I wrote earlier about how consultants for PG&E published a fraudulent article exonerating chromium-6. The Journal of Occupational and Environmental Medicine is now publishing a retraction of the paper. From the EWG press release:
The July issue of the Journal of Occupational and Environmental Medicine (JOEM), the official publication of the American College of Occupational and Environmental Medicine, will carry a retraction of a 1997 article published under the byline of two Chinese scientists, JianDong Zhang and ShuKun Li.
The article appeared to be a reversal of an earlier study by Zhang that found a significant association between chromium pollution of drinking water and higher rates of stomach cancer in villages in rural northeast China. Since its publication, the fraudulent article has influenced a number of state and federal regulatory decisions on chromium.
“It has been brought to our attention that an article published in JOEM in the April 1997 issue by Zhang and Li failed to meet the journal’s published editorial policy in effect at that time,” says the retraction, written by JOEM Editor Dr. Paul Brandt-Rauf and obtained by EWG. “Specifically, financial and intellectual input to the paper by outside parties was not disclosed.” …

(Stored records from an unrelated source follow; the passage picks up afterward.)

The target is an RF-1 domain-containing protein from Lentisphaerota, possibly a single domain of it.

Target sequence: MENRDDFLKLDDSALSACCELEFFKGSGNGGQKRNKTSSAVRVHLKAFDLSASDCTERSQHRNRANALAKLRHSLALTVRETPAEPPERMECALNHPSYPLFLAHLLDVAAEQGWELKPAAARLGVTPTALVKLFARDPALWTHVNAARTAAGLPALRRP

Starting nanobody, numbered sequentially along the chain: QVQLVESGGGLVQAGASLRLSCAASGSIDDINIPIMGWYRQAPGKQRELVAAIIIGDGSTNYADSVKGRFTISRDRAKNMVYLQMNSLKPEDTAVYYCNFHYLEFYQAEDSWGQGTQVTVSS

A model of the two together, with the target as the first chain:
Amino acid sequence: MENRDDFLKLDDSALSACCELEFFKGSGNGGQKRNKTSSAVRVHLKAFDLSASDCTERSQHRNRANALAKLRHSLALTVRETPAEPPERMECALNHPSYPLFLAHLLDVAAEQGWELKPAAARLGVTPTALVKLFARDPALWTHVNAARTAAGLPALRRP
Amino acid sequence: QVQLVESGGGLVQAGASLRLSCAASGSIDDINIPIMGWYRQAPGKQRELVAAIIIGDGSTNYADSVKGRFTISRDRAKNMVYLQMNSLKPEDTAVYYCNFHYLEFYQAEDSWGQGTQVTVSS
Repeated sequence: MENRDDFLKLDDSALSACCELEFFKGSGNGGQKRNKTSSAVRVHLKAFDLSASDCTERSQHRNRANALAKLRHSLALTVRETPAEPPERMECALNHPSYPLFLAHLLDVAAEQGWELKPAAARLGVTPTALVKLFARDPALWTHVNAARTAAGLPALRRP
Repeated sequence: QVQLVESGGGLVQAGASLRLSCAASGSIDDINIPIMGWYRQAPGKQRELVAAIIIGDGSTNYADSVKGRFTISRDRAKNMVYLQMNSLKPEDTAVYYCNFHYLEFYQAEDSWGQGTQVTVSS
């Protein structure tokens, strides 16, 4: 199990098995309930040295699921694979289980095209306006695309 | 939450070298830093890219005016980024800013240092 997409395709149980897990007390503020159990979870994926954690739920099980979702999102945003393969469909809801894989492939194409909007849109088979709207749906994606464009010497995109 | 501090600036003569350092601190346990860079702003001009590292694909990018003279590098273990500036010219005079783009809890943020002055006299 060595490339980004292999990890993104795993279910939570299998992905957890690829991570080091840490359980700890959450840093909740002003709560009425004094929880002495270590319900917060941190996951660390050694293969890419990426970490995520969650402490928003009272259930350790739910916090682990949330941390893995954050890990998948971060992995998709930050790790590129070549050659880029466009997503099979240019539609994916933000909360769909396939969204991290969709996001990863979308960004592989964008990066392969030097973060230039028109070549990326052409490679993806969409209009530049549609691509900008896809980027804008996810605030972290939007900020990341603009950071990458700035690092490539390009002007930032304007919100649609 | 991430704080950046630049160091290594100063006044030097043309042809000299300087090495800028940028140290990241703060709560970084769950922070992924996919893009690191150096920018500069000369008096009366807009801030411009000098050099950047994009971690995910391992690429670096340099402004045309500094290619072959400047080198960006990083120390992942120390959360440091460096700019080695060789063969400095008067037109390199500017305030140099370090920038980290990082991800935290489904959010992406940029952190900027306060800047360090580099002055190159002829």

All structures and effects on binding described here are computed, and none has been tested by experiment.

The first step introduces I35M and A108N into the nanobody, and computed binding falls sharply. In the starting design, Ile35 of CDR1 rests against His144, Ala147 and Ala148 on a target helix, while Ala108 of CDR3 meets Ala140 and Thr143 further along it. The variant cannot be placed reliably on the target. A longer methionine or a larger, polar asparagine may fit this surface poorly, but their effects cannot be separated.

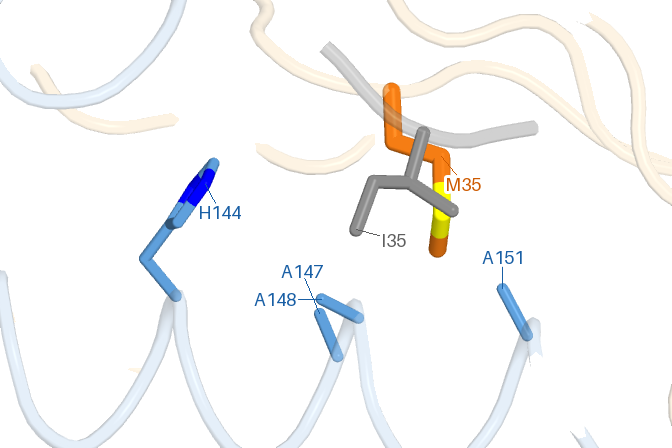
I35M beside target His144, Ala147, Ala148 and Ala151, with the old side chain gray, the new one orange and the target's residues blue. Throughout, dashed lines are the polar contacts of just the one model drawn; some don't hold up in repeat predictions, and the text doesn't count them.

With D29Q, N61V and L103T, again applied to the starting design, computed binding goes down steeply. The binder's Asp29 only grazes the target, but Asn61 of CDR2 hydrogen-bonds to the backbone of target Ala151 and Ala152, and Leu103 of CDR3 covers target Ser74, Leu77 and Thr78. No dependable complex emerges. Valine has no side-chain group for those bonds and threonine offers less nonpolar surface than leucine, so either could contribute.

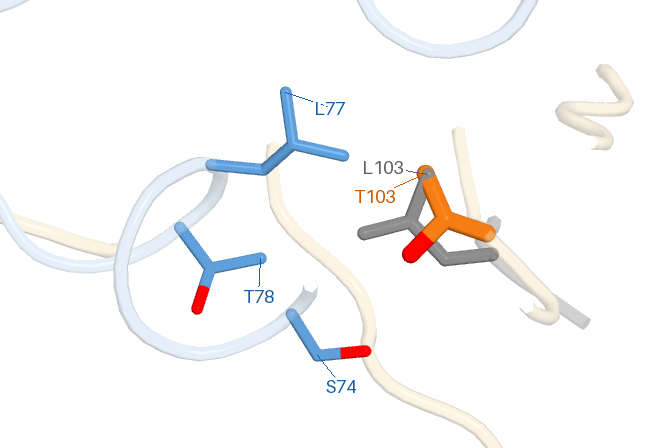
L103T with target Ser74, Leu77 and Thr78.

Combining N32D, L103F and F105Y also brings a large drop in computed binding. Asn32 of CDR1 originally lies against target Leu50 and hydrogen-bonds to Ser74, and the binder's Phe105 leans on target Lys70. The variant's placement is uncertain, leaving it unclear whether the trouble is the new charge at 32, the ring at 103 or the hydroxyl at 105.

PG&E hired ChemRisk to conduct a study to counter Hinkley residents’ claims of cancer and other illnesses from chromium-6 in their water. ChemRisk tracked down Zhang, a retired Chinese government health officer, and paid him about $2,000 for his original data. ChemRisk distorted the data to hide the chromium-cancer link, then wrote, prepared and submitted their “clarification’” to JOEM under Zhang and Li’s byline, and over Zhang’s written objection.
Zhang has since died. But JOEM located his co-author, ShuKun Li, who agreed that the article should be retracted.